GIVEN DATA.

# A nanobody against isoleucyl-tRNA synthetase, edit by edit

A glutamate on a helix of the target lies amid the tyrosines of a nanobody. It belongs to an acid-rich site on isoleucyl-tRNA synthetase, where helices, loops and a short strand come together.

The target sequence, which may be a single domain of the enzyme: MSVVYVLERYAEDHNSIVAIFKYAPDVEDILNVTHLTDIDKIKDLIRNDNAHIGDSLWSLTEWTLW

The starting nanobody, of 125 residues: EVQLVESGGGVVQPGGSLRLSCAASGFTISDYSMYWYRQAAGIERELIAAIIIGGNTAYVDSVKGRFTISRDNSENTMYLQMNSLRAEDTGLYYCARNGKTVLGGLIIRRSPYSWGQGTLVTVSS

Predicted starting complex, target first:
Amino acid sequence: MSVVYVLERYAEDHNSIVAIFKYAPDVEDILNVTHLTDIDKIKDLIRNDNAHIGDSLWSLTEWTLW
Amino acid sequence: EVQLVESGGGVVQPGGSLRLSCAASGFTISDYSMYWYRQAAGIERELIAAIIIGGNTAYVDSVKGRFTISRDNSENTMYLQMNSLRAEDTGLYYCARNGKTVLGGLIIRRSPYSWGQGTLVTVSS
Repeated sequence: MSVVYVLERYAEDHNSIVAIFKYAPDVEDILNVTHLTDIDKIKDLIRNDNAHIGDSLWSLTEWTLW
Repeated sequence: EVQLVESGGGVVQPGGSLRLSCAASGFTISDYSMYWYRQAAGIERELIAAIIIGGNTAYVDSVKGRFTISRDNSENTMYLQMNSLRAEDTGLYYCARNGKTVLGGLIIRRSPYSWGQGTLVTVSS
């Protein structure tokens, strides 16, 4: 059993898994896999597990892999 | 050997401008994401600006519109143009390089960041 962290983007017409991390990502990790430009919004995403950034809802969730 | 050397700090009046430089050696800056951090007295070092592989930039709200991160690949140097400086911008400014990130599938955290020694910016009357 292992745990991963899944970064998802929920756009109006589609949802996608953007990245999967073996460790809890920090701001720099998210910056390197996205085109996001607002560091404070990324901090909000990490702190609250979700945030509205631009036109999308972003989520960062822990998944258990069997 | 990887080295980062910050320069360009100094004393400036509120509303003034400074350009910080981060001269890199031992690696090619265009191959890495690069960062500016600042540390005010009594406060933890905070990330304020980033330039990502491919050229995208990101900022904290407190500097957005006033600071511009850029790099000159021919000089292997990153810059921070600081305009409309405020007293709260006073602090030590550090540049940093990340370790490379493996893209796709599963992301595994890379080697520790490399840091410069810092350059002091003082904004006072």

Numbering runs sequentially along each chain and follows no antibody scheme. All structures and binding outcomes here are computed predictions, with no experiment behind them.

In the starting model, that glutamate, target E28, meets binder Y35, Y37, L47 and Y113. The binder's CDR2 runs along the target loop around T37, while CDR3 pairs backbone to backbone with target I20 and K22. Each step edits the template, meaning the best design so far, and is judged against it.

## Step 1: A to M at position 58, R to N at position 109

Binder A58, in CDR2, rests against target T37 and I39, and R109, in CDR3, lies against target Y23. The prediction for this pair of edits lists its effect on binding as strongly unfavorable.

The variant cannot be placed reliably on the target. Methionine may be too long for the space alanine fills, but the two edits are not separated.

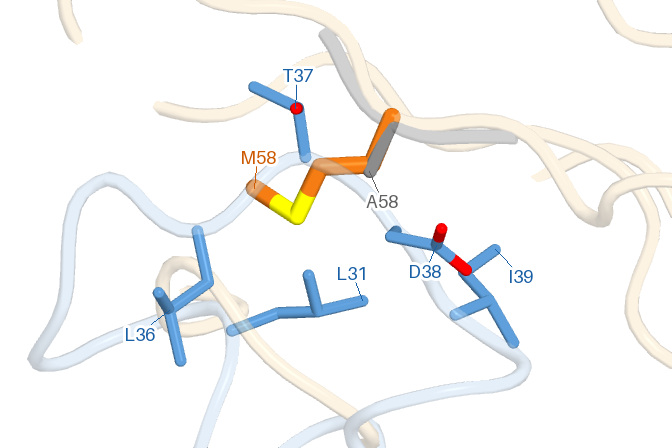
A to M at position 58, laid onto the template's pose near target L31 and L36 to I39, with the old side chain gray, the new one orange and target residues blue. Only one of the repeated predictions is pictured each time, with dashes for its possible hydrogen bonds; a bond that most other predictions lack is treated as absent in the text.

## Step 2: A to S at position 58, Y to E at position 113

ACTIVITY. For this exercise, transcribe the data exactly but without its pictures.

SOLVED PROBLEM.
# A nanobody against isoleucyl-tRNA synthetase, edit by edit

A glutamate on a helix of the target lies amid the tyrosines of a nanobody. It belongs to an acid-rich site on isoleucyl-tRNA synthetase, where helices, loops and a short strand come together.

The target sequence, which may be a single domain of the enzyme: MSVVYVLERYAEDHNSIVAIFKYAPDVEDILNVTHLTDIDKIKDLIRNDNAHIGDSLWSLTEWTLW

The starting nanobody, of 125 residues: EVQLVESGGGVVQPGGSLRLSCAASGFTISDYSMYWYRQAAGIERELIAAIIIGGNTAYVDSVKGRFTISRDNSENTMYLQMNSLRAEDTGLYYCARNGKTVLGGLIIRRSPYSWGQGTLVTVSS

Predicted starting complex, target first:
Amino acid sequence: MSVVYVLERYAEDHNSIVAIFKYAPDVEDILNVTHLTDIDKIKDLIRNDNAHIGDSLWSLTEWTLW
Amino acid sequence: EVQLVESGGGVVQPGGSLRLSCAASGFTISDYSMYWYRQAAGIERELIAAIIIGGNTAYVDSVKGRFTISRDNSENTMYLQMNSLRAEDTGLYYCARNGKTVLGGLIIRRSPYSWGQGTLVTVSS
Repeated sequence: MSVVYVLERYAEDHNSIVAIFKYAPDVEDILNVTHLTDIDKIKDLIRNDNAHIGDSLWSLTEWTLW
Repeated sequence: EVQLVESGGGVVQPGGSLRLSCAASGFTISDYSMYWYRQAAGIERELIAAIIIGGNTAYVDSVKGRFTISRDNSENTMYLQMNSLRAEDTGLYYCARNGKTVLGGLIIRRSPYSWGQGTLVTVSS
């Protein structure tokens, strides 16, 4: 059993898994896999597990892999 | 050997401008994401600006519109143009390089960041 962290983007017409991390990502990790430009919004995403950034809802969730 | 050397700090009046430089050696800056951090007295070092592989930039709200991160690949140097400086911008400014990130599938955290020694910016009357 292992745990991963899944970064998802929920756009109006589609949802996608953007990245999967073996460790809890920090701001720099998210910056390197996205085109996001607002560091404070990324901090909000990490702190609250979700945030509205631009036109999308972003989520960062822990998944258990069997 | 990887080295980062910050320069360009100094004393400036509120509303003034400074350009910080981060001269890199031992690696090619265009191959890495690069960062500016600042540390005010009594406060933890905070990330304020980033330039990502491919050229995208990101900022904290407190500097957005006033600071511009850029790099000159021919000089292997990153810059921070600081305009409309405020007293709260006073602090030590550090540049940093990340370790490379493996893209796709599963992301595994890379080697520790490399840091410069810092350059002091003082904004006072």

Numbering runs sequentially along each chain and follows no antibody scheme. All structures and binding outcomes here are computed predictions, with no experiment behind them.

In the starting model, that glutamate, target E28, meets binder Y35, Y37, L47 and Y113. The binder's CDR2 runs along the target loop around T37, while CDR3 pairs backbone to backbone with target I20 and K22. Each step edits the template, meaning the best design so far, and is judged against it.

## Step 1: A to M at position 58, R to N at position 109

Binder A58, in CDR2, rests against target T37 and I39, and R109, in CDR3, lies against target Y23. The prediction for this pair of edits lists its effect on binding as strongly unfavorable.

The variant cannot be placed reliably on the target. Methionine may be too long for the space alanine fills, but the two edits are not separated.

A to M at position 58, laid onto the template's pose near target L31 and L36 to I39, with the old side chain gray, the new one orange and target residues blue. Only one of the repeated predictions is pictured each time, with dashes for its possible hydrogen bonds; a bond that most other predictions lack is treated as absent in the text.

## Step 2: A to S at position 58, Y to E at position 113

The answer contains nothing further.